Activity -> Give the lines again exactly as they appear below, from the line with "Y103R among target" to the line with "Q: What comes", both included, and only those lines. Leave every picture out.

Records shown ->
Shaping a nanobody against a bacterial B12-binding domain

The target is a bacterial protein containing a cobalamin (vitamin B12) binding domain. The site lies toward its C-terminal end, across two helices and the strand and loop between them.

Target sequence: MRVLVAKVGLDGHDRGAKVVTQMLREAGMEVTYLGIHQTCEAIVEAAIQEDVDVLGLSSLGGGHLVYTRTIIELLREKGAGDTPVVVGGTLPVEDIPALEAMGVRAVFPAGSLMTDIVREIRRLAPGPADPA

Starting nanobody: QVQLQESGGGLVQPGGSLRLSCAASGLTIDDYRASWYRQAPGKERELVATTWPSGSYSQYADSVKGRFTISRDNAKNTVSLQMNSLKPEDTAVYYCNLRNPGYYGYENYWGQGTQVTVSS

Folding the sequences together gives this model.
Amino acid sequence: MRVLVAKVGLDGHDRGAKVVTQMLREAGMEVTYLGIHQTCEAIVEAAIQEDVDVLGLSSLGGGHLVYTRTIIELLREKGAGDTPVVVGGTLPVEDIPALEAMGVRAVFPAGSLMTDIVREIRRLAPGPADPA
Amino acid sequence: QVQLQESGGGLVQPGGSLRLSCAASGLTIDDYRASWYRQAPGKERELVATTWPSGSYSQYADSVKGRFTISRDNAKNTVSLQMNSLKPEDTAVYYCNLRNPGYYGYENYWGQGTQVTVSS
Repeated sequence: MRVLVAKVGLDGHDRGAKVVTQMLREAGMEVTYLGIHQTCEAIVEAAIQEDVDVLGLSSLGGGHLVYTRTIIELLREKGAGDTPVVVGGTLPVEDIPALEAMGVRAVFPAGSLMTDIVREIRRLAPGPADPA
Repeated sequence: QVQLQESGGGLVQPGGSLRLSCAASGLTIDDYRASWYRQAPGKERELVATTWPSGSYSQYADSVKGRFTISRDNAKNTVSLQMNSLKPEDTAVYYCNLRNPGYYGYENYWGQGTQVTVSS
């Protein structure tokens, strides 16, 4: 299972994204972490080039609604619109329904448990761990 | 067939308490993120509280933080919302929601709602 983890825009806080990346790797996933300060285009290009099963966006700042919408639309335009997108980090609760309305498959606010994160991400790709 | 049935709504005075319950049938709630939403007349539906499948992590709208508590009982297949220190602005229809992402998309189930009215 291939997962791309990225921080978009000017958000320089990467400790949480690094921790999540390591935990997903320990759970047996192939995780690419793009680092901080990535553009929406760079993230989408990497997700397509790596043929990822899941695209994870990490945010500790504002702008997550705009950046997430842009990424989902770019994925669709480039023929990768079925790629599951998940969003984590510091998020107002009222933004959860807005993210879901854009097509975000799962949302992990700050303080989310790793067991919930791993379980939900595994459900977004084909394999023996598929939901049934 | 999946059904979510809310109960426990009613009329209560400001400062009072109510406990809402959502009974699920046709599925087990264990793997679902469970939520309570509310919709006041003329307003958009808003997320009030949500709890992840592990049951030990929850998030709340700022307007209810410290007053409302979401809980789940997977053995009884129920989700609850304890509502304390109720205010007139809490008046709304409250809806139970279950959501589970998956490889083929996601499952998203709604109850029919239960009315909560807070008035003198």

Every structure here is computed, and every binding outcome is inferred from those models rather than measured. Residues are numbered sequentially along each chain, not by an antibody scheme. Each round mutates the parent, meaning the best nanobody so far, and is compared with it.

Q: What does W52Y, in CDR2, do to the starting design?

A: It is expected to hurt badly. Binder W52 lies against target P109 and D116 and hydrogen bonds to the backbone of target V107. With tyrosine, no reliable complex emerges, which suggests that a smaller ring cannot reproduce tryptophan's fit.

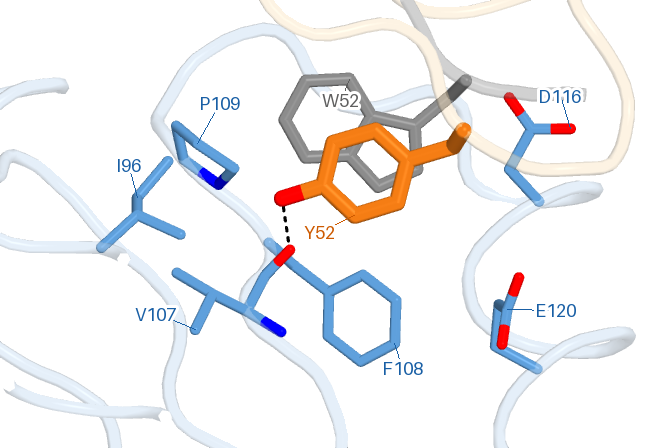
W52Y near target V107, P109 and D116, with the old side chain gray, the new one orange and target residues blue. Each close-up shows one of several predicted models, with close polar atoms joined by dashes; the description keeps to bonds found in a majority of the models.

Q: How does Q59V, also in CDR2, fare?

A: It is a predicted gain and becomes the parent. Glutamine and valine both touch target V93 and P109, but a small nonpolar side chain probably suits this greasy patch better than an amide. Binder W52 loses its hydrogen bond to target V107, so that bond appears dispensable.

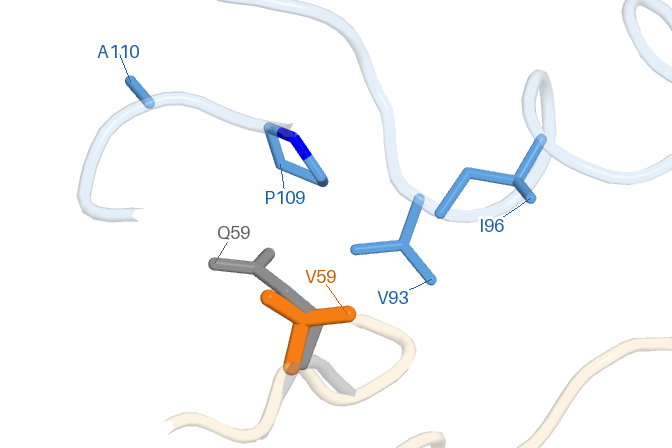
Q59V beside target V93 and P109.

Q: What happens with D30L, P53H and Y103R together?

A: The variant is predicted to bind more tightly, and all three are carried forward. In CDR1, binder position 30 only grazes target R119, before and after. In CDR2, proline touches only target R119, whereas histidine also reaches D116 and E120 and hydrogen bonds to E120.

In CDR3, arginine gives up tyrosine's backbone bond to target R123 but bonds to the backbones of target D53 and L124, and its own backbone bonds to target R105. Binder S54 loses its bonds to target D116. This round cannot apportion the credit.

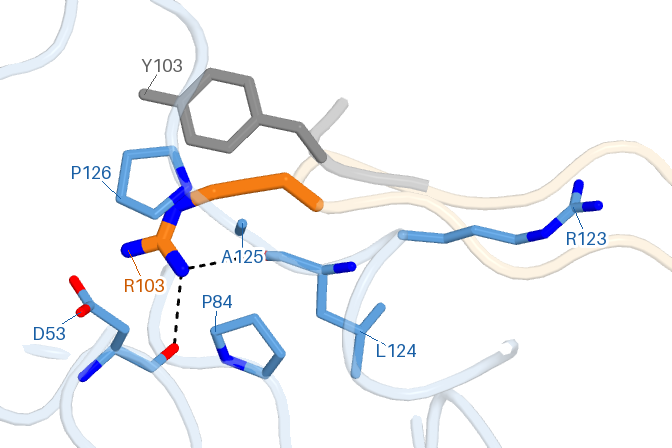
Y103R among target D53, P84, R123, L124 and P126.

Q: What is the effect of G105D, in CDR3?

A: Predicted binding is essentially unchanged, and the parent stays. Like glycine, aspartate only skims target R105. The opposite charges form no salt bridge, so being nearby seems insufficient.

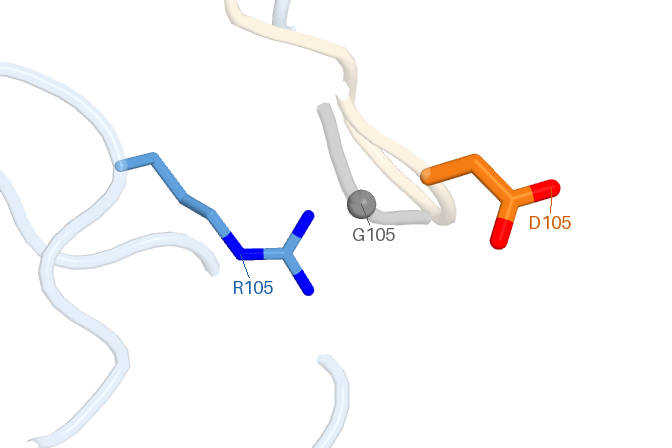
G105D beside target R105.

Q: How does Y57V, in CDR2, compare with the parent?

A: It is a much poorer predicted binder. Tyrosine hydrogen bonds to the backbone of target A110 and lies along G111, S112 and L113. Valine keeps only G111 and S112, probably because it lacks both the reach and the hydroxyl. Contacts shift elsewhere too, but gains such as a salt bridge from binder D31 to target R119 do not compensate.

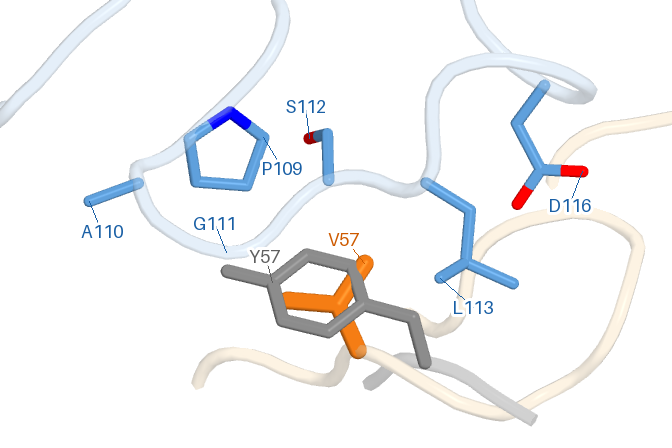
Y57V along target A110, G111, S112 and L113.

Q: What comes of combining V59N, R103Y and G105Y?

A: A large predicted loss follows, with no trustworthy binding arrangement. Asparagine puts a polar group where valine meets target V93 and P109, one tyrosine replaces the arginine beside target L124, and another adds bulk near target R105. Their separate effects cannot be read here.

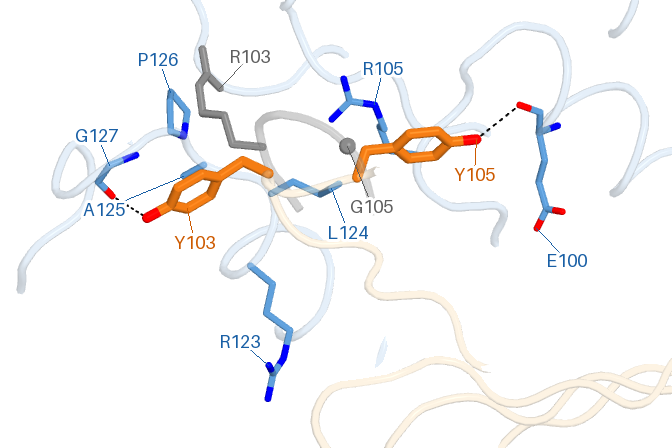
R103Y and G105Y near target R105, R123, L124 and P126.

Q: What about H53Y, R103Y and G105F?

Response ->
Y103R among target D53, P84, R123, L124 and P126.

Q: What is the effect of G105D, in CDR3?

A: Predicted binding is essentially unchanged, and the parent stays. Like glycine, aspartate only skims target R105. The opposite charges form no salt bridge, so being nearby seems insufficient.

G105D beside target R105.

Q: How does Y57V, in CDR2, compare with the parent?

A: It is a much poorer predicted binder. Tyrosine hydrogen bonds to the backbone of target A110 and lies along G111, S112 and L113. Valine keeps only G111 and S112, probably because it lacks both the reach and the hydroxyl. Contacts shift elsewhere too, but gains such as a salt bridge from binder D31 to target R119 do not compensate.

Y57V along target A110, G111, S112 and L113.

Q: What comes of combining V59N, R103Y and G105Y?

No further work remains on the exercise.